陈岩听了点了点头,又默默地走向庭院中,抬头仰望夜空,这才注意到今夜星象的奇特,于是连忙面朝东方,双手合十,紧闭双眼,向苍天祈求道:
“天地明鉴,我陈岩征战沙场,不得已杀人无数,但真心爱国爱民,恳请上苍赐予我陈家子嗣,光宗耀祖!“
就在陈岩睁开双眼的瞬间,他看见东方的星空中,腾起一片紫气,紧接着,一道状如凤凰的金光朝自己飞来。而下一个瞬间,整个陈家的府宅已经沉浸在了金光之中。

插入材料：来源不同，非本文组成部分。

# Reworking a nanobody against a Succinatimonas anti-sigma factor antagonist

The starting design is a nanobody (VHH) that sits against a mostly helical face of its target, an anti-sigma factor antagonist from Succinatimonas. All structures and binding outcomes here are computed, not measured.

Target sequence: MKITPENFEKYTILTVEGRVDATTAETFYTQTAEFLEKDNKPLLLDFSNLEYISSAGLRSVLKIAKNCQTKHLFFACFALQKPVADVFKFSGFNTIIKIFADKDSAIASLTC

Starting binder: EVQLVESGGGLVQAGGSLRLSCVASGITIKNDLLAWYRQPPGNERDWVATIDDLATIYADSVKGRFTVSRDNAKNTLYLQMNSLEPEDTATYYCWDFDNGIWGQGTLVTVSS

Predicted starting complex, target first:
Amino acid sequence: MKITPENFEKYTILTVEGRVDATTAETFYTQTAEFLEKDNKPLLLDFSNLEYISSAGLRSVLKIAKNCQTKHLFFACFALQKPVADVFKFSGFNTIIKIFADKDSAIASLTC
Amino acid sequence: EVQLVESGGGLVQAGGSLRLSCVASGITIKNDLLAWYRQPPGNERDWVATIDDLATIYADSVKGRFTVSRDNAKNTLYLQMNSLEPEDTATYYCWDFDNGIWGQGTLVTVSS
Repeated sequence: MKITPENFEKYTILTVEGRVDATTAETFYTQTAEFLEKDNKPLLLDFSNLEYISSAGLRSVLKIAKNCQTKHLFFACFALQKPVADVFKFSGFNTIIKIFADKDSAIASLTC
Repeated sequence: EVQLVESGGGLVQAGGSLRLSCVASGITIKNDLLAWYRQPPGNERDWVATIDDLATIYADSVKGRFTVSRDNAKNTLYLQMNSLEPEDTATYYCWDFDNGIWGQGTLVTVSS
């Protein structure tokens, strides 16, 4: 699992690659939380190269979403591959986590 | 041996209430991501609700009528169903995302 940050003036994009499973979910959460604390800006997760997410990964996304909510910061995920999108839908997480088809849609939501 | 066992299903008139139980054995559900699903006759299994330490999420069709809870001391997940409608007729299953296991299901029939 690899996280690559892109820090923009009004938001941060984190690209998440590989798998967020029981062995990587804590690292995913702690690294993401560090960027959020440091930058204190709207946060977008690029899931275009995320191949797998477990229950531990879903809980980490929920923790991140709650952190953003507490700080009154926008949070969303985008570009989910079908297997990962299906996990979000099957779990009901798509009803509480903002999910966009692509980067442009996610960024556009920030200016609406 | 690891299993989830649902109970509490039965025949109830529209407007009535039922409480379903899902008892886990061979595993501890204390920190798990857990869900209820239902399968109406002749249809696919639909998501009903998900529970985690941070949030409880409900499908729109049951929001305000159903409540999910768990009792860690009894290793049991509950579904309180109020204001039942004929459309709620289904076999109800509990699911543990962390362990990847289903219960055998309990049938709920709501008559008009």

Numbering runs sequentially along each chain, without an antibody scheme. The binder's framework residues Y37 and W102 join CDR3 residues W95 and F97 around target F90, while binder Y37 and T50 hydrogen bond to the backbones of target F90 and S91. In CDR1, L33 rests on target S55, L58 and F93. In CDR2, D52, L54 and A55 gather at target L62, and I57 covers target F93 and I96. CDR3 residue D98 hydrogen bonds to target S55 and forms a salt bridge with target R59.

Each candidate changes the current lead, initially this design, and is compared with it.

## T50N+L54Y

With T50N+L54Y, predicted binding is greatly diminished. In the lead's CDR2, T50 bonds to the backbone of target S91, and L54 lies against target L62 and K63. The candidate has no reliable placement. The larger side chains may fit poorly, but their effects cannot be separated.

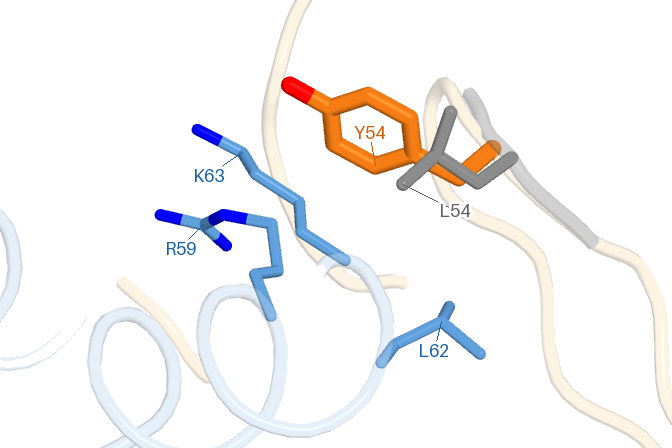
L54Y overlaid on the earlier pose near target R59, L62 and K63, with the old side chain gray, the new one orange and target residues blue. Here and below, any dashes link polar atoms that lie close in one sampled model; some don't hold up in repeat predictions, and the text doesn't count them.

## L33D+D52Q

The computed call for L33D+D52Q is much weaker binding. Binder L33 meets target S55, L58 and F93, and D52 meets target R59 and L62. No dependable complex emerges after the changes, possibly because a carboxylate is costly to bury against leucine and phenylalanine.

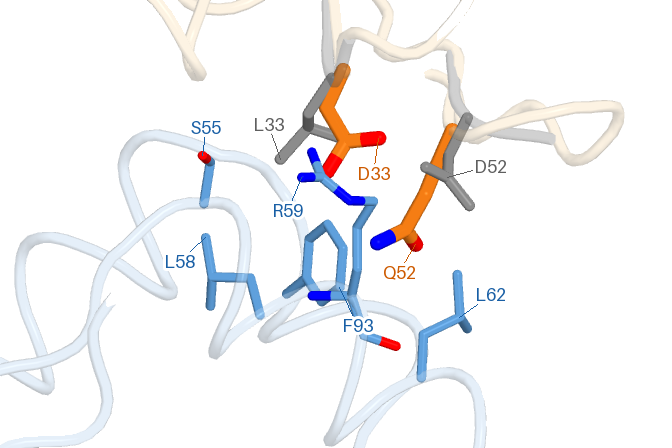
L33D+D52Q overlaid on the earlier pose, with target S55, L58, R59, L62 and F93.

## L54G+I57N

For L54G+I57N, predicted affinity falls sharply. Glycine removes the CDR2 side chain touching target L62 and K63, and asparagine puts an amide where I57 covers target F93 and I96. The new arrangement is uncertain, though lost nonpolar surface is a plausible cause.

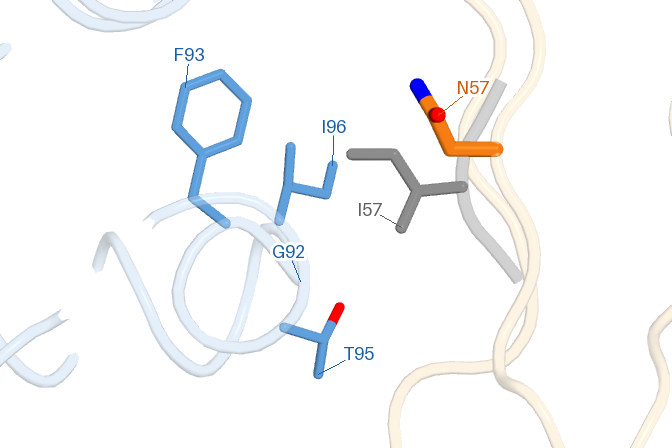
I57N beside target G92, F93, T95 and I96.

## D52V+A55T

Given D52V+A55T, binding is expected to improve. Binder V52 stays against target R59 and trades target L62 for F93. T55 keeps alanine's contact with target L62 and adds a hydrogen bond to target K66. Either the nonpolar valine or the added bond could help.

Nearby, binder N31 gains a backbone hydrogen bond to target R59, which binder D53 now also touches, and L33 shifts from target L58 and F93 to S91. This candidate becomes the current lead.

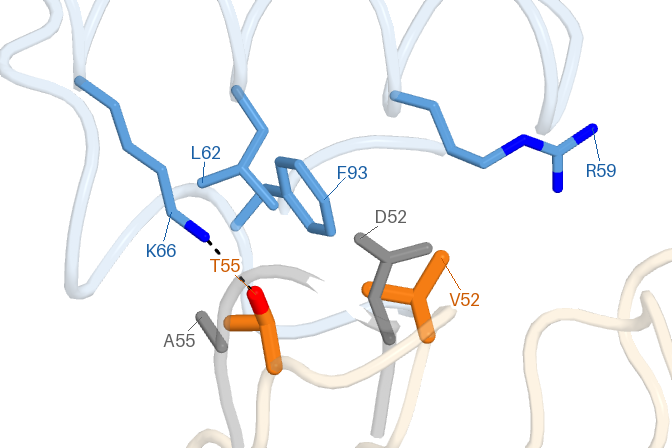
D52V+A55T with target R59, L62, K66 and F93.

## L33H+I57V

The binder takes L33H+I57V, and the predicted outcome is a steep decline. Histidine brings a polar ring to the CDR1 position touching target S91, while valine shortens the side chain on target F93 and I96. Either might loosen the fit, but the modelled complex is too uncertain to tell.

金光一闪即逝,陈岩还没来得及反应过来,究竟是怎么一回事,房内就传来了婴儿的啼哭声。只见三夫人身边的丫鬟急匆匆地从房内跑出来,兴奋地喊道:
“恭喜老爷,贺喜老爷,夫人诞下了千金,母女平安。“
陈岩激动万分,径直走进了房内,坐在三夫人的床边,见到了精疲力竭的夫人和啼哭不止的女婴,面露喜色地说道:
“夫人辛苦了。“
“妾身无能,没有给老爷和陈家生个公子。“三夫人使出微弱的声音,深感歉意地说道。
陈岩摇了摇头,抓住三夫人的手,语重心长地安抚道:
“夫人何出此言,我陈家已经有一位公子了,还是千金好,我就是想要个千金。“
“那就请老爷给这丫头取个名字吧。“
陈岩站起身来,在房间里来回走了几步,想起了刚才在庭院里看到的奇特星象,于是说道:
“这丫头就叫金凤吧。“
“金凤?可是金色的凤凰之意?“三夫人不解地问道。
陈岩笑了笑,忙解释道:
“不瞒夫人,方才我祈求上苍保佑时,仿佛看见了紫气东来之象,还有一道状如凤凰的金光飞进陈府,虽然转瞬即逝,然而在这瞬间之后,我就听见了这丫头的啼哭声。“
“按老爷的说法,这丫头难道还是金色的凤凰转世不成?”三夫人显然不太相信陈岩的话,假装一本正经地说道:“妾身可不管,这丫头折腾了我一个多时辰,老爷可不能太宠她了,免得将她宠上了天,我可教养不好她。“
“夫人说的是,以后这丫头的教养由夫人说的算,夫人可否满意?“说完,陈岩抱起襁褓中的金凤,已经笑得合不拢嘴了。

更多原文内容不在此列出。